* _EXERCISE OBJECTIVE_: Which lines of the entries contain the word "only"? Please list them.

────────────────────────────────────────

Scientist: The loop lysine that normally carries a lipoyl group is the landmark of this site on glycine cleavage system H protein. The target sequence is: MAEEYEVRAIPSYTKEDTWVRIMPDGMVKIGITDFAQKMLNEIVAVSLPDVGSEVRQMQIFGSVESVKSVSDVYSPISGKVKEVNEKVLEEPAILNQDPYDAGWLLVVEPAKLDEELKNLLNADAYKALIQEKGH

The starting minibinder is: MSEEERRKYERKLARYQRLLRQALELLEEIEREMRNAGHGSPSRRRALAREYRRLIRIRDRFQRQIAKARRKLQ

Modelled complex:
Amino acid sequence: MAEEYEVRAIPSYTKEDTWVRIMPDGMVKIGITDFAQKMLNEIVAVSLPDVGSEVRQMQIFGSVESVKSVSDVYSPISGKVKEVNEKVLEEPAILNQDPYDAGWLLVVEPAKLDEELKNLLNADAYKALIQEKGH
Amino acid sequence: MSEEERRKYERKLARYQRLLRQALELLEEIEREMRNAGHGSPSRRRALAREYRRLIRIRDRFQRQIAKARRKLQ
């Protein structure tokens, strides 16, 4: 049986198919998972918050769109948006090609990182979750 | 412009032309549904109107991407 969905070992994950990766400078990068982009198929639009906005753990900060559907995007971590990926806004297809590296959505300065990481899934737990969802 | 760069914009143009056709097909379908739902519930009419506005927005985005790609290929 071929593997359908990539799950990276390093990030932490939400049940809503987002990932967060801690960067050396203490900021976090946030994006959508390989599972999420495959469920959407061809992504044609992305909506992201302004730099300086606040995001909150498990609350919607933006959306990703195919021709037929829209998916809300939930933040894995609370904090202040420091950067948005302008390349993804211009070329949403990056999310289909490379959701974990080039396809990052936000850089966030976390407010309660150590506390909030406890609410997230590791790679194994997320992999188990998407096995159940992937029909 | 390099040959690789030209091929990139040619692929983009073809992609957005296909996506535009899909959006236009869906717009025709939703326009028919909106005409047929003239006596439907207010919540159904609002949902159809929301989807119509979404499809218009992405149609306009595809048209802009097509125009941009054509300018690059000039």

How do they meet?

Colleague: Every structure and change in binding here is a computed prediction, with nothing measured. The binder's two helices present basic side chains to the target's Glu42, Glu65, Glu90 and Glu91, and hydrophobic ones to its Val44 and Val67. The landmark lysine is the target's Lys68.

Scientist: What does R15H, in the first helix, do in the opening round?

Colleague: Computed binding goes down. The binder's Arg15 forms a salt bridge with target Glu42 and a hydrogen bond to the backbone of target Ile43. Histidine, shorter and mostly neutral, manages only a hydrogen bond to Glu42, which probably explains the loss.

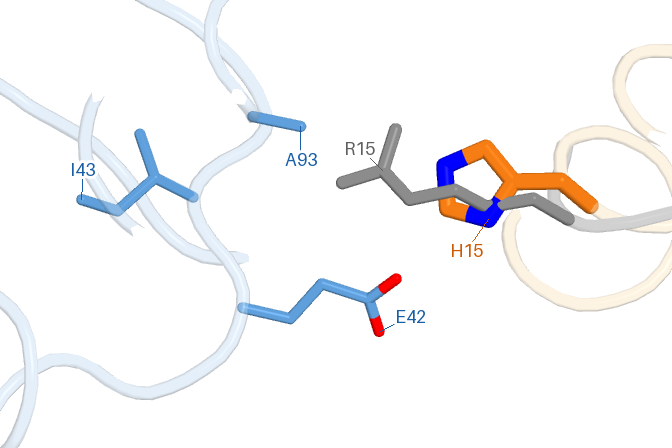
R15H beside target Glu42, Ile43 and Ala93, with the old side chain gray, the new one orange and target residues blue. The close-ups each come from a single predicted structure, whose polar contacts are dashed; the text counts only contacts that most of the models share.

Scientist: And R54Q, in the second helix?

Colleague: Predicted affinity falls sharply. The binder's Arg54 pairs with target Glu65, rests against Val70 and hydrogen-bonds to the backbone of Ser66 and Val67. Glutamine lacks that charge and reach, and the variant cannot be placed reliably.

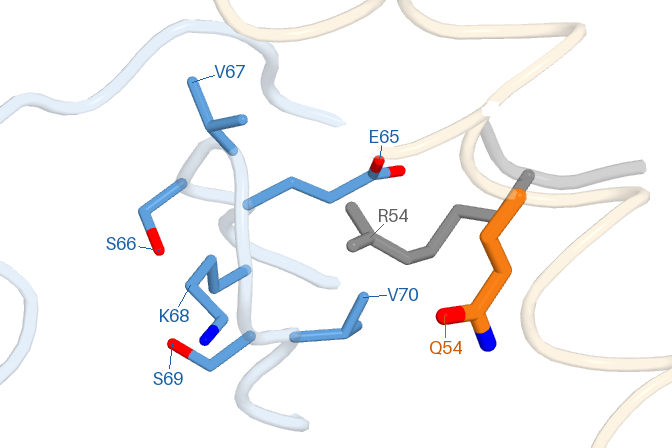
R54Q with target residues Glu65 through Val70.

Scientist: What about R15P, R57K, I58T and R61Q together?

────────────────────────────────────────

* _ANSWER BOX_:
Colleague: Computed binding goes down. The binder's Arg15 forms a salt bridge with target Glu42 and a hydrogen bond to the backbone of target Ile43. Histidine, shorter and mostly neutral, manages only a hydrogen bond to Glu42, which probably explains the loss.
R15H beside target Glu42, Ile43 and Ala93, with the old side chain gray, the new one orange and target residues blue. The close-ups each come from a single predicted structure, whose polar contacts are dashed; the text counts only contacts that most of the models share.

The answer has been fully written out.